WHAT THIS TASK INVOLVES
Print the listing below once more, unchanged.

== GIVEN INFORMATION

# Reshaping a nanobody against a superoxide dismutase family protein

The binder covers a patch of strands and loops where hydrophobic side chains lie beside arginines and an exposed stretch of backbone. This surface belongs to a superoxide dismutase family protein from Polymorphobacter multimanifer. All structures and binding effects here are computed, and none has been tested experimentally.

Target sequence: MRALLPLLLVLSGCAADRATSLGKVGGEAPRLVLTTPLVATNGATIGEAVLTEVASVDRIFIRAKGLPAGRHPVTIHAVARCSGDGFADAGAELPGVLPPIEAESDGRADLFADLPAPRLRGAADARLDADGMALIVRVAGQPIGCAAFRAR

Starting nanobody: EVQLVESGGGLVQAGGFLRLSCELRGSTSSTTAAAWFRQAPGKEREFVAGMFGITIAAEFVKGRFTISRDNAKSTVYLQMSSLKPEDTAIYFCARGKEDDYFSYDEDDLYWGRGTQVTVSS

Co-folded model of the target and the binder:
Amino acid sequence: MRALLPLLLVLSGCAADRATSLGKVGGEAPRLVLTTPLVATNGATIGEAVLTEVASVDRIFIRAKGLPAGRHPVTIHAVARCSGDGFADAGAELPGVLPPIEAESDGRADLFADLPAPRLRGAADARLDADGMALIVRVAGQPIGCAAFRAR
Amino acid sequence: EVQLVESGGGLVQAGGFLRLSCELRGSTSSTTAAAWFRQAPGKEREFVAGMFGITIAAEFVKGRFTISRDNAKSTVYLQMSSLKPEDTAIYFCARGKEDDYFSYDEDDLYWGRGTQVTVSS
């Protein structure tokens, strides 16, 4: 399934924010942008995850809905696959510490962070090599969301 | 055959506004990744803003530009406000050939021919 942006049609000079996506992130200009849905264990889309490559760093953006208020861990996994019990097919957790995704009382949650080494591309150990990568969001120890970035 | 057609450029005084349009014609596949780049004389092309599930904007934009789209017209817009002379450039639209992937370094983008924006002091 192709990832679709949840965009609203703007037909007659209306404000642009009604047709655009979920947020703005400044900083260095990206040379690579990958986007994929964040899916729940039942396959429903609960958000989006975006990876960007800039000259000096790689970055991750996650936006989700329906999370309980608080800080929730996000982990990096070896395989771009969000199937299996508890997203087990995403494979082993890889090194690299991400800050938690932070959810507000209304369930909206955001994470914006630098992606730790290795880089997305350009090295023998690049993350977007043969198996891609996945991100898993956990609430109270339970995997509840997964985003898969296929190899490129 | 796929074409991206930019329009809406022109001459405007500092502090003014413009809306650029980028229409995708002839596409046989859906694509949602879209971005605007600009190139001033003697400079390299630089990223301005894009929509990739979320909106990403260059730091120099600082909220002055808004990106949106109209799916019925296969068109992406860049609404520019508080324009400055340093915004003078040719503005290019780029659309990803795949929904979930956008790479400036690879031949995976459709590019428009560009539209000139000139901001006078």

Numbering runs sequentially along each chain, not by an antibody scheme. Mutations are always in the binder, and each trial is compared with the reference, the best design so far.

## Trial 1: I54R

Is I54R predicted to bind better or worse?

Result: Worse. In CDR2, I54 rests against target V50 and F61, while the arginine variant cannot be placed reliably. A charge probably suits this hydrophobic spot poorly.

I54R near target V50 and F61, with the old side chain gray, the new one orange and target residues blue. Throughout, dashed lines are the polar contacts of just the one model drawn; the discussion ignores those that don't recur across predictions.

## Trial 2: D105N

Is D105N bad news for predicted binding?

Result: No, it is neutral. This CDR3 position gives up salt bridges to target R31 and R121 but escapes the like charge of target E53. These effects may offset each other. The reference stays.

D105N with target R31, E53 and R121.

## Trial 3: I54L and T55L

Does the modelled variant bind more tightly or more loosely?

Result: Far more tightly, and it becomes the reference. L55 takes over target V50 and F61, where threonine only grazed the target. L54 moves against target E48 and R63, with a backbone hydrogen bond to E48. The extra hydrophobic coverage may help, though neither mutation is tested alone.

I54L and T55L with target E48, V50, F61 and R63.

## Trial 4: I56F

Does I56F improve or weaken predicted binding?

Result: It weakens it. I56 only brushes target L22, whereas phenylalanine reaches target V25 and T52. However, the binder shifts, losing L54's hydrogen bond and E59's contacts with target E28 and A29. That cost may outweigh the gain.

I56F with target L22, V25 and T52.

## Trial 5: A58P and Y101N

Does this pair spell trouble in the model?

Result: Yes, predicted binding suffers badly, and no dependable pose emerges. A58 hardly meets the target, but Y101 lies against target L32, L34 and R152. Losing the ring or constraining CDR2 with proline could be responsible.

====

OUTPUT OF THE TASK
# Reshaping a nanobody against a superoxide dismutase family protein

The binder covers a patch of strands and loops where hydrophobic side chains lie beside arginines and an exposed stretch of backbone. This surface belongs to a superoxide dismutase family protein from Polymorphobacter multimanifer. All structures and binding effects here are computed, and none has been tested experimentally.

Target sequence: MRALLPLLLVLSGCAADRATSLGKVGGEAPRLVLTTPLVATNGATIGEAVLTEVASVDRIFIRAKGLPAGRHPVTIHAVARCSGDGFADAGAELPGVLPPIEAESDGRADLFADLPAPRLRGAADARLDADGMALIVRVAGQPIGCAAFRAR

Starting nanobody: EVQLVESGGGLVQAGGFLRLSCELRGSTSSTTAAAWFRQAPGKEREFVAGMFGITIAAEFVKGRFTISRDNAKSTVYLQMSSLKPEDTAIYFCARGKEDDYFSYDEDDLYWGRGTQVTVSS

Co-folded model of the target and the binder:
Amino acid sequence: MRALLPLLLVLSGCAADRATSLGKVGGEAPRLVLTTPLVATNGATIGEAVLTEVASVDRIFIRAKGLPAGRHPVTIHAVARCSGDGFADAGAELPGVLPPIEAESDGRADLFADLPAPRLRGAADARLDADGMALIVRVAGQPIGCAAFRAR
Amino acid sequence: EVQLVESGGGLVQAGGFLRLSCELRGSTSSTTAAAWFRQAPGKEREFVAGMFGITIAAEFVKGRFTISRDNAKSTVYLQMSSLKPEDTAIYFCARGKEDDYFSYDEDDLYWGRGTQVTVSS
């Protein structure tokens, strides 16, 4: 399934924010942008995850809905696959510490962070090599969301 | 055959506004990744803003530009406000050939021919 942006049609000079996506992130200009849905264990889309490559760093953006208020861990996994019990097919957790995704009382949650080494591309150990990568969001120890970035 | 057609450029005084349009014609596949780049004389092309599930904007934009789209017209817009002379450039639209992937370094983008924006002091 192709990832679709949840965009609203703007037909007659209306404000642009009604047709655009979920947020703005400044900083260095990206040379690579990958986007994929964040899916729940039942396959429903609960958000989006975006990876960007800039000259000096790689970055991750996650936006989700329906999370309980608080800080929730996000982990990096070896395989771009969000199937299996508890997203087990995403494979082993890889090194690299991400800050938690932070959810507000209304369930909206955001994470914006630098992606730790290795880089997305350009090295023998690049993350977007043969198996891609996945991100898993956990609430109270339970995997509840997964985003898969296929190899490129 | 796929074409991206930019329009809406022109001459405007500092502090003014413009809306650029980028229409995708002839596409046989859906694509949602879209971005605007600009190139001033003697400079390299630089990223301005894009929509990739979320909106990403260059730091120099600082909220002055808004990106949106109209799916019925296969068109992406860049609404520019508080324009400055340093915004003078040719503005290019780029659309990803795949929904979930956008790479400036690879031949995976459709590019428009560009539209000139000139901001006078």

Numbering runs sequentially along each chain, not by an antibody scheme. Mutations are always in the binder, and each trial is compared with the reference, the best design so far.

## Trial 1: I54R

Is I54R predicted to bind better or worse?

Result: Worse. In CDR2, I54 rests against target V50 and F61, while the arginine variant cannot be placed reliably. A charge probably suits this hydrophobic spot poorly.

I54R near target V50 and F61, with the old side chain gray, the new one orange and target residues blue. Throughout, dashed lines are the polar contacts of just the one model drawn; the discussion ignores those that don't recur across predictions.

## Trial 2: D105N

Is D105N bad news for predicted binding?

Result: No, it is neutral. This CDR3 position gives up salt bridges to target R31 and R121 but escapes the like charge of target E53. These effects may offset each other. The reference stays.

D105N with target R31, E53 and R121.

## Trial 3: I54L and T55L

Does the modelled variant bind more tightly or more loosely?

Result: Far more tightly, and it becomes the reference. L55 takes over target V50 and F61, where threonine only grazed the target. L54 moves against target E48 and R63, with a backbone hydrogen bond to E48. The extra hydrophobic coverage may help, though neither mutation is tested alone.

I54L and T55L with target E48, V50, F61 and R63.

## Trial 4: I56F

Does I56F improve or weaken predicted binding?

Result: It weakens it. I56 only brushes target L22, whereas phenylalanine reaches target V25 and T52. However, the binder shifts, losing L54's hydrogen bond and E59's contacts with target E28 and A29. That cost may outweigh the gain.

I56F with target L22, V25 and T52.

## Trial 5: A58P and Y101N

Does this pair spell trouble in the model?

Result: Yes, predicted binding suffers badly, and no dependable pose emerges. A58 hardly meets the target, but Y101 lies against target L32, L34 and R152. Losing the ring or constraining CDR2 with proline could be responsible.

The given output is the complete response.